Breaking The Addiction To Government

Image: thesassyminx.comThe December New Hampshire labor report, period ending October 2010, is not all that remarkable.  Coos County is still suffering while overall the state is hanging in at 5.4%.  This number is still reflective of issues with the size of the labor force versus mid 2009 numbers.  We have to watch that as we head through the November and December reports into January, where holiday hiring will add to the labor force, and then most likley drop off.

What may have been the most interesting aspect of the new report however, was this paragraph from the first page.

In New Hampshire private industry GDP growth was below that of government. The current dollar change in private industry between 2008 and 2009 was almost non-existent. less than a $1 million dollar difference.  When adjusted for inflation private GDP saw a 1.5% percent decrease.  Government however (this is New Hampshire State Government) saw a 4.6% increase in current dollars.

This is how Democrat-controlled states feign growth. 


So is John Lynch’s ‘recovery’ built on a foundation of one time money from Washington to expand the role of government?  That would be a yes.  The Norelli/Larsen/Lynch combine took the company credit card, bought a bunch of goods and services from themselves in the form of more government, and are now left with more mouths to feed and a huge recurring annual bill for which there is no revenue.

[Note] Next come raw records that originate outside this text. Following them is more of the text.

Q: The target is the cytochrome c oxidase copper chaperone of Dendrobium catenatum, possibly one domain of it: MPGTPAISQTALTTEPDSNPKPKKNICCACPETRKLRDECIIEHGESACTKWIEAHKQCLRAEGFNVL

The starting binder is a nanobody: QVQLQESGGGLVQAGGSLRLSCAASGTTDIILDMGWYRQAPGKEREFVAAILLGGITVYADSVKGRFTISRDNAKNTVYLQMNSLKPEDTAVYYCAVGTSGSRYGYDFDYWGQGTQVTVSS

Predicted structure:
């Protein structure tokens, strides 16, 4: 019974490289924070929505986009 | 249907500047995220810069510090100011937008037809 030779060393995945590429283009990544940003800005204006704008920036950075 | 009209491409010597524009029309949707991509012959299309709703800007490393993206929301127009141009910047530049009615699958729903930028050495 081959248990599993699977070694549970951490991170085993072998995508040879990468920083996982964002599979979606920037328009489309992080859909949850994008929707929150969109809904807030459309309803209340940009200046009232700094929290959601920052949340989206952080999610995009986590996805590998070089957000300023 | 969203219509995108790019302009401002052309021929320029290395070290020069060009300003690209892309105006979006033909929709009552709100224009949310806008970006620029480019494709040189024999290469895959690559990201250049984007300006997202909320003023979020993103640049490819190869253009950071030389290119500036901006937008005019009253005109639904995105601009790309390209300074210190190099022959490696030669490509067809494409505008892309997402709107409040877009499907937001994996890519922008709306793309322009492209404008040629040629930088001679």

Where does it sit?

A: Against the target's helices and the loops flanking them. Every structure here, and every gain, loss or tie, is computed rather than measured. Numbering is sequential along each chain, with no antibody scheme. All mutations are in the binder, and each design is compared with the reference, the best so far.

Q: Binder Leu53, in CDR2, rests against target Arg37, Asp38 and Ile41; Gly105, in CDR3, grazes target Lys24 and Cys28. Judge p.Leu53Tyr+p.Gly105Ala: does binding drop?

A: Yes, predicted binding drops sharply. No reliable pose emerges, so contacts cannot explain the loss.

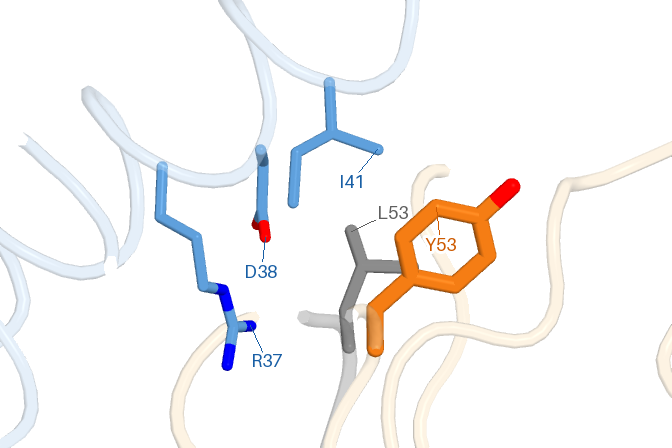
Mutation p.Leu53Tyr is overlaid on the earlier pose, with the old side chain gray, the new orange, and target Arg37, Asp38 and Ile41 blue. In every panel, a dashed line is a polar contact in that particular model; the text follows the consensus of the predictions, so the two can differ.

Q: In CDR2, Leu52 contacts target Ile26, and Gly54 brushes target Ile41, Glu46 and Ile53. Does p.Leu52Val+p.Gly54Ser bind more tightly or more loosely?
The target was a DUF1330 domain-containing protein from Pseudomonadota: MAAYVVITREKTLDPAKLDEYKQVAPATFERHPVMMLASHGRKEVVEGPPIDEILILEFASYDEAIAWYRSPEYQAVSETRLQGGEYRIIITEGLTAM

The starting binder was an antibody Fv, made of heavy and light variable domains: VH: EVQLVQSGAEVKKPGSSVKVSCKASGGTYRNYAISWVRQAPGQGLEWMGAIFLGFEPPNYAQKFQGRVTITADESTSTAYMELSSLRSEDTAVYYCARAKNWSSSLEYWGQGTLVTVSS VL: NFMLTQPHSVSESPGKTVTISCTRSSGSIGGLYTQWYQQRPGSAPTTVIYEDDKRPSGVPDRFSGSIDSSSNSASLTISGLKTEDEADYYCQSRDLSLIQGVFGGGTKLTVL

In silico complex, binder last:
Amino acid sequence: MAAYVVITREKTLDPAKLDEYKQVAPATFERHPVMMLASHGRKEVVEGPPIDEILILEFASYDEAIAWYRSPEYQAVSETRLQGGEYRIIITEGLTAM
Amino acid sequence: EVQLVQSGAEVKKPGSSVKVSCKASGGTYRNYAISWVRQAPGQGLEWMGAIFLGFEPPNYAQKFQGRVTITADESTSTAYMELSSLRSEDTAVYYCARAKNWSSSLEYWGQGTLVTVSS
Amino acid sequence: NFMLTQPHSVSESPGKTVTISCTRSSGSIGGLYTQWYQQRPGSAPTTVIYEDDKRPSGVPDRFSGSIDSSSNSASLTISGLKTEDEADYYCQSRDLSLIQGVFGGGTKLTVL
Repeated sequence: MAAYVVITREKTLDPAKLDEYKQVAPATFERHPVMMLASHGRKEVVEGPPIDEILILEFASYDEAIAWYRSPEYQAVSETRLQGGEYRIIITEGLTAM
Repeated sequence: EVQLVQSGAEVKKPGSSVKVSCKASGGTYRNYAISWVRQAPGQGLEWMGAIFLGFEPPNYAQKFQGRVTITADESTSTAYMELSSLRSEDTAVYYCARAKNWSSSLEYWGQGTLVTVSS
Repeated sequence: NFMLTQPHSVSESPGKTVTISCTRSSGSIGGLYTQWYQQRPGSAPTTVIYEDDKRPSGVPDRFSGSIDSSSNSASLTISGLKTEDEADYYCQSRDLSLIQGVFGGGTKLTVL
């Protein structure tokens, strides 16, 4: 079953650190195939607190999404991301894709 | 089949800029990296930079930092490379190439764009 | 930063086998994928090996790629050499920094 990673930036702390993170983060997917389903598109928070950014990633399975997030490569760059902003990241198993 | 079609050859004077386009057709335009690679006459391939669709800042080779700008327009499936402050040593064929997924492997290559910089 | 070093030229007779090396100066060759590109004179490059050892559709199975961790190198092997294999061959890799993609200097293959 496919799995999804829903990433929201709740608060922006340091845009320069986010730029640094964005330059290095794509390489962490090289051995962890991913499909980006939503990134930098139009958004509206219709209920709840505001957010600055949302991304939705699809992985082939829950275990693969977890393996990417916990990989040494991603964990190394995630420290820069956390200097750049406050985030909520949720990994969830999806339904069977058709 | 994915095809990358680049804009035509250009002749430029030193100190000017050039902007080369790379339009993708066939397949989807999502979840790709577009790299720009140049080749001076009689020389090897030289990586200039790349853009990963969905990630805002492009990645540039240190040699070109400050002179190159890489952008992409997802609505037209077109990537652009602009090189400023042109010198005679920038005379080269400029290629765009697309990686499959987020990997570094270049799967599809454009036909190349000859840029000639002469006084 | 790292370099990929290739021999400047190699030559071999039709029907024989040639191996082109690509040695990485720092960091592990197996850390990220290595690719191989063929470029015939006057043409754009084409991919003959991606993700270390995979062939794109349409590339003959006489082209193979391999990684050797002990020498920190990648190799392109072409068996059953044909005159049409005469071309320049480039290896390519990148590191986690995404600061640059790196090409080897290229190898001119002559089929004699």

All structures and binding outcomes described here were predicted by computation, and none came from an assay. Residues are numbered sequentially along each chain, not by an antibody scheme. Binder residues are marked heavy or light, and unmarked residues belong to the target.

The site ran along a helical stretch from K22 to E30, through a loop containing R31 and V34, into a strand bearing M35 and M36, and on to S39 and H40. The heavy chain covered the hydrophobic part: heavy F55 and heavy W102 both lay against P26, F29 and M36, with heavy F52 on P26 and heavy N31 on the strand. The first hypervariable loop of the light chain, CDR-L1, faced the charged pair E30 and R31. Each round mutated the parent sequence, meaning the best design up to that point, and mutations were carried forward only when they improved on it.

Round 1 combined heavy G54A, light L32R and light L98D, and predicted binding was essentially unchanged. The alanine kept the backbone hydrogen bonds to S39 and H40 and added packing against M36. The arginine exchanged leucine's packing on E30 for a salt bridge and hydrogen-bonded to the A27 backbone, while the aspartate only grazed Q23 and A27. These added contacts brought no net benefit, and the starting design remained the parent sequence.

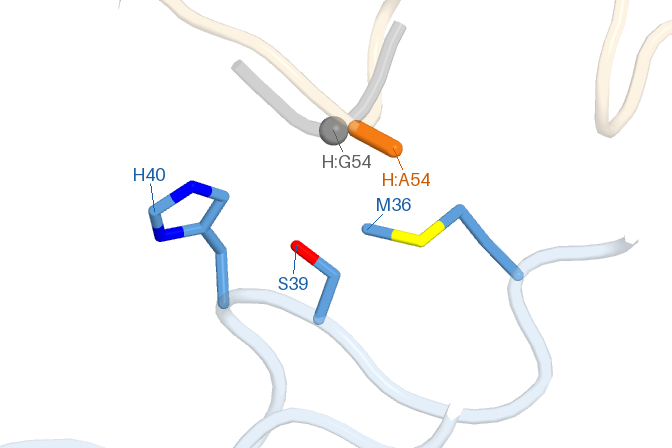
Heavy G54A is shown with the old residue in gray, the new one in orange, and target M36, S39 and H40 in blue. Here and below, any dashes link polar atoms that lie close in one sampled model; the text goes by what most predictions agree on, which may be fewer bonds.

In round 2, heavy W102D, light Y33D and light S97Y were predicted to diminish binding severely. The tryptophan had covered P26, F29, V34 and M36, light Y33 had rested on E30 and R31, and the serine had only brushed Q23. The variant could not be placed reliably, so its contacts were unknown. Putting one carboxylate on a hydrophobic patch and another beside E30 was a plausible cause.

This would not only create a false sense of growth on the GDP side, it produces an employment picture that is also something of a lie.  A lie that is no different than the ‘surplus’ lie that was regurgitated by the local media, the democrats, the little governor that could (not) and his RINO Republican’s whose bridge-drug addiction to spending makes them no better than the liberal-progressives whose binge-spending got us into this mess.  The truth of the structural deficit was clouded over by democrat deceit and a false surplus, until the left got hammered; now they admit there is no surplus and we may have a looming 600 million dollar deficit.  (Suckley–Sullivan and Buckley–are probably already at work prodding the historical revisionists in their Concord offices so the media will have the right messaging to regurgitate through the echo chamber moving into the 2012 cycle)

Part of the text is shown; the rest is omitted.